Records excerpted from a collection
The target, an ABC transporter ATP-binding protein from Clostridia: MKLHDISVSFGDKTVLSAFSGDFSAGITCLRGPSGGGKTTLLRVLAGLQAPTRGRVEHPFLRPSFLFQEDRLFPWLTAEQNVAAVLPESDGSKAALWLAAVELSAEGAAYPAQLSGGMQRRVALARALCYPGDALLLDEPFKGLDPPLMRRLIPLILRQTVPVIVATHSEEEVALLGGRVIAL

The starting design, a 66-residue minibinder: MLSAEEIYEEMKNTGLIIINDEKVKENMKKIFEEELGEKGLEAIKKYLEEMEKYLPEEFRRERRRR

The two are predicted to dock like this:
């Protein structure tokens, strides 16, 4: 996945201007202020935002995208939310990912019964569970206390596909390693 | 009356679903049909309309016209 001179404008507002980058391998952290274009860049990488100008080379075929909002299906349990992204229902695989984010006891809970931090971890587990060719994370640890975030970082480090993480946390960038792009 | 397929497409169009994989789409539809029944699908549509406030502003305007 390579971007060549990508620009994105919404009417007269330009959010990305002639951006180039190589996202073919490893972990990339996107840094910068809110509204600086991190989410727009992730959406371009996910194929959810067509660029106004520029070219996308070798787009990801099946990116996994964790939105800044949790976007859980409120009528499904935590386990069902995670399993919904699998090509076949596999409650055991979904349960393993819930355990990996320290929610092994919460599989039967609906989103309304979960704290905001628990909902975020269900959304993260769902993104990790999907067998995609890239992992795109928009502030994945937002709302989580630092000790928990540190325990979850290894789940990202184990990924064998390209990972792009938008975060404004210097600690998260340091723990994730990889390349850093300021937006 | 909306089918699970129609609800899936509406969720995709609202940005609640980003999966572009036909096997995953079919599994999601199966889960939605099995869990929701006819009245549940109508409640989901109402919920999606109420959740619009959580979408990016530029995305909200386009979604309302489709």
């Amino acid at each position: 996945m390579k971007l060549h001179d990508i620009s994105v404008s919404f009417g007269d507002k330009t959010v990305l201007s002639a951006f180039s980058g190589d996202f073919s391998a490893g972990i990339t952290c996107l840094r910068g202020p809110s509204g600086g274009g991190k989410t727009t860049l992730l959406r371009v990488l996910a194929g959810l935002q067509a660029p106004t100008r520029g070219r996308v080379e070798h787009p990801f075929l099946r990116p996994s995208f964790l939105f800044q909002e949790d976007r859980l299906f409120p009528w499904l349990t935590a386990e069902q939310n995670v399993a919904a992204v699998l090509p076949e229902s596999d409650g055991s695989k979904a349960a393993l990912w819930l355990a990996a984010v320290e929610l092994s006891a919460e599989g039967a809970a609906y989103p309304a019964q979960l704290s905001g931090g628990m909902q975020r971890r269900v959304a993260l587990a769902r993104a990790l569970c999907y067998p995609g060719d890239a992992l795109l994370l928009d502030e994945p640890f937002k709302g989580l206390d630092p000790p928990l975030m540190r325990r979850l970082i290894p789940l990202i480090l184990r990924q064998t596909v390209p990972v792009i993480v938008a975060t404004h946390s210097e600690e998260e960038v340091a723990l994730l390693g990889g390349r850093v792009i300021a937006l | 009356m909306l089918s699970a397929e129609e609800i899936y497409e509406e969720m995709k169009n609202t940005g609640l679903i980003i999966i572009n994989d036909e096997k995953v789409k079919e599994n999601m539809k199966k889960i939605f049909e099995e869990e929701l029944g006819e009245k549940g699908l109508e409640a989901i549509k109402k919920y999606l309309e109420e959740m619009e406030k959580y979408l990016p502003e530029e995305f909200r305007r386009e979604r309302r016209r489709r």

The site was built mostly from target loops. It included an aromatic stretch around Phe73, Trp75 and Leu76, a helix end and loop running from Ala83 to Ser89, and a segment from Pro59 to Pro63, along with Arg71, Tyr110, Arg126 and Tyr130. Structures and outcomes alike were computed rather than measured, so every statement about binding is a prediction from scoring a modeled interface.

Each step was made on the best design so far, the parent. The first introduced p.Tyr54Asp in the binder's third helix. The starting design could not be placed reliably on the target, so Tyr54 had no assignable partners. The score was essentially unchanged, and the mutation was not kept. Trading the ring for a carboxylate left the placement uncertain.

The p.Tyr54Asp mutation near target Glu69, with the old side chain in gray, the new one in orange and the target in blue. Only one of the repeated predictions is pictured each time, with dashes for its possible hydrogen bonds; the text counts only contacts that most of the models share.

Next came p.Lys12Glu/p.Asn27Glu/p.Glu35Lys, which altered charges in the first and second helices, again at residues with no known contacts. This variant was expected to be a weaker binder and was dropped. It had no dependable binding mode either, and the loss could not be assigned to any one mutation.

● Your goal
Give back, verbatim, the lines from the top of the entries above through the line containing "structure tokens, strides".

● Finished exercise
The target, an ABC transporter ATP-binding protein from Clostridia: MKLHDISVSFGDKTVLSAFSGDFSAGITCLRGPSGGGKTTLLRVLAGLQAPTRGRVEHPFLRPSFLFQEDRLFPWLTAEQNVAAVLPESDGSKAALWLAAVELSAEGAAYPAQLSGGMQRRVALARALCYPGDALLLDEPFKGLDPPLMRRLIPLILRQTVPVIVATHSEEEVALLGGRVIAL

The starting design, a 66-residue minibinder: MLSAEEIYEEMKNTGLIIINDEKVKENMKKIFEEELGEKGLEAIKKYLEEMEKYLPEEFRRERRRR

The two are predicted to dock like this:
């Protein structure tokens, strides 16, 4: 996945201007202020935002995208939310990912019964569970206390596909390693 | 009356679903049909309309016209 001179404008507002980058391998952290274009860049990488100008080379075929909002299906349990992204229902695989984010006891809970931090971890587990060719994370640890975030970082480090993480946390960038792009 | 397929497409169009994989789409539809029944699908549509406030502003305007 390579971007060549990508620009994105919404009417007269330009959010990305002639951006180039190589996202073919490893972990990339996107840094910068809110509204600086991190989410727009992730959406371009996910194929959810067509660029106004520029070219996308070798787009990801099946990116996994964790939105800044949790976007859980409120009528499904935590386990069902995670399993919904699998090509076949596999409650055991979904349960393993819930355990990996320290929610092994919460599989039967609906989103309304979960704290905001628990909902975020269900959304993260769902993104990790999907067998995609890239992992795109928009502030994945937002709302989580630092000790928990540190325990979850290894789940990202184990990924064998390209990972792009938008975060404004210097600690998260340091723990994730990889390349850093300021937006 | 909306089918699970129609609800899936509406969720995709609202940005609640980003999966572009036909096997995953079919599994999601199966889960939605099995869990929701006819009245549940109508409640989901109402919920999606109420959740619009959580979408990016530029995305909200386009979604309302489709």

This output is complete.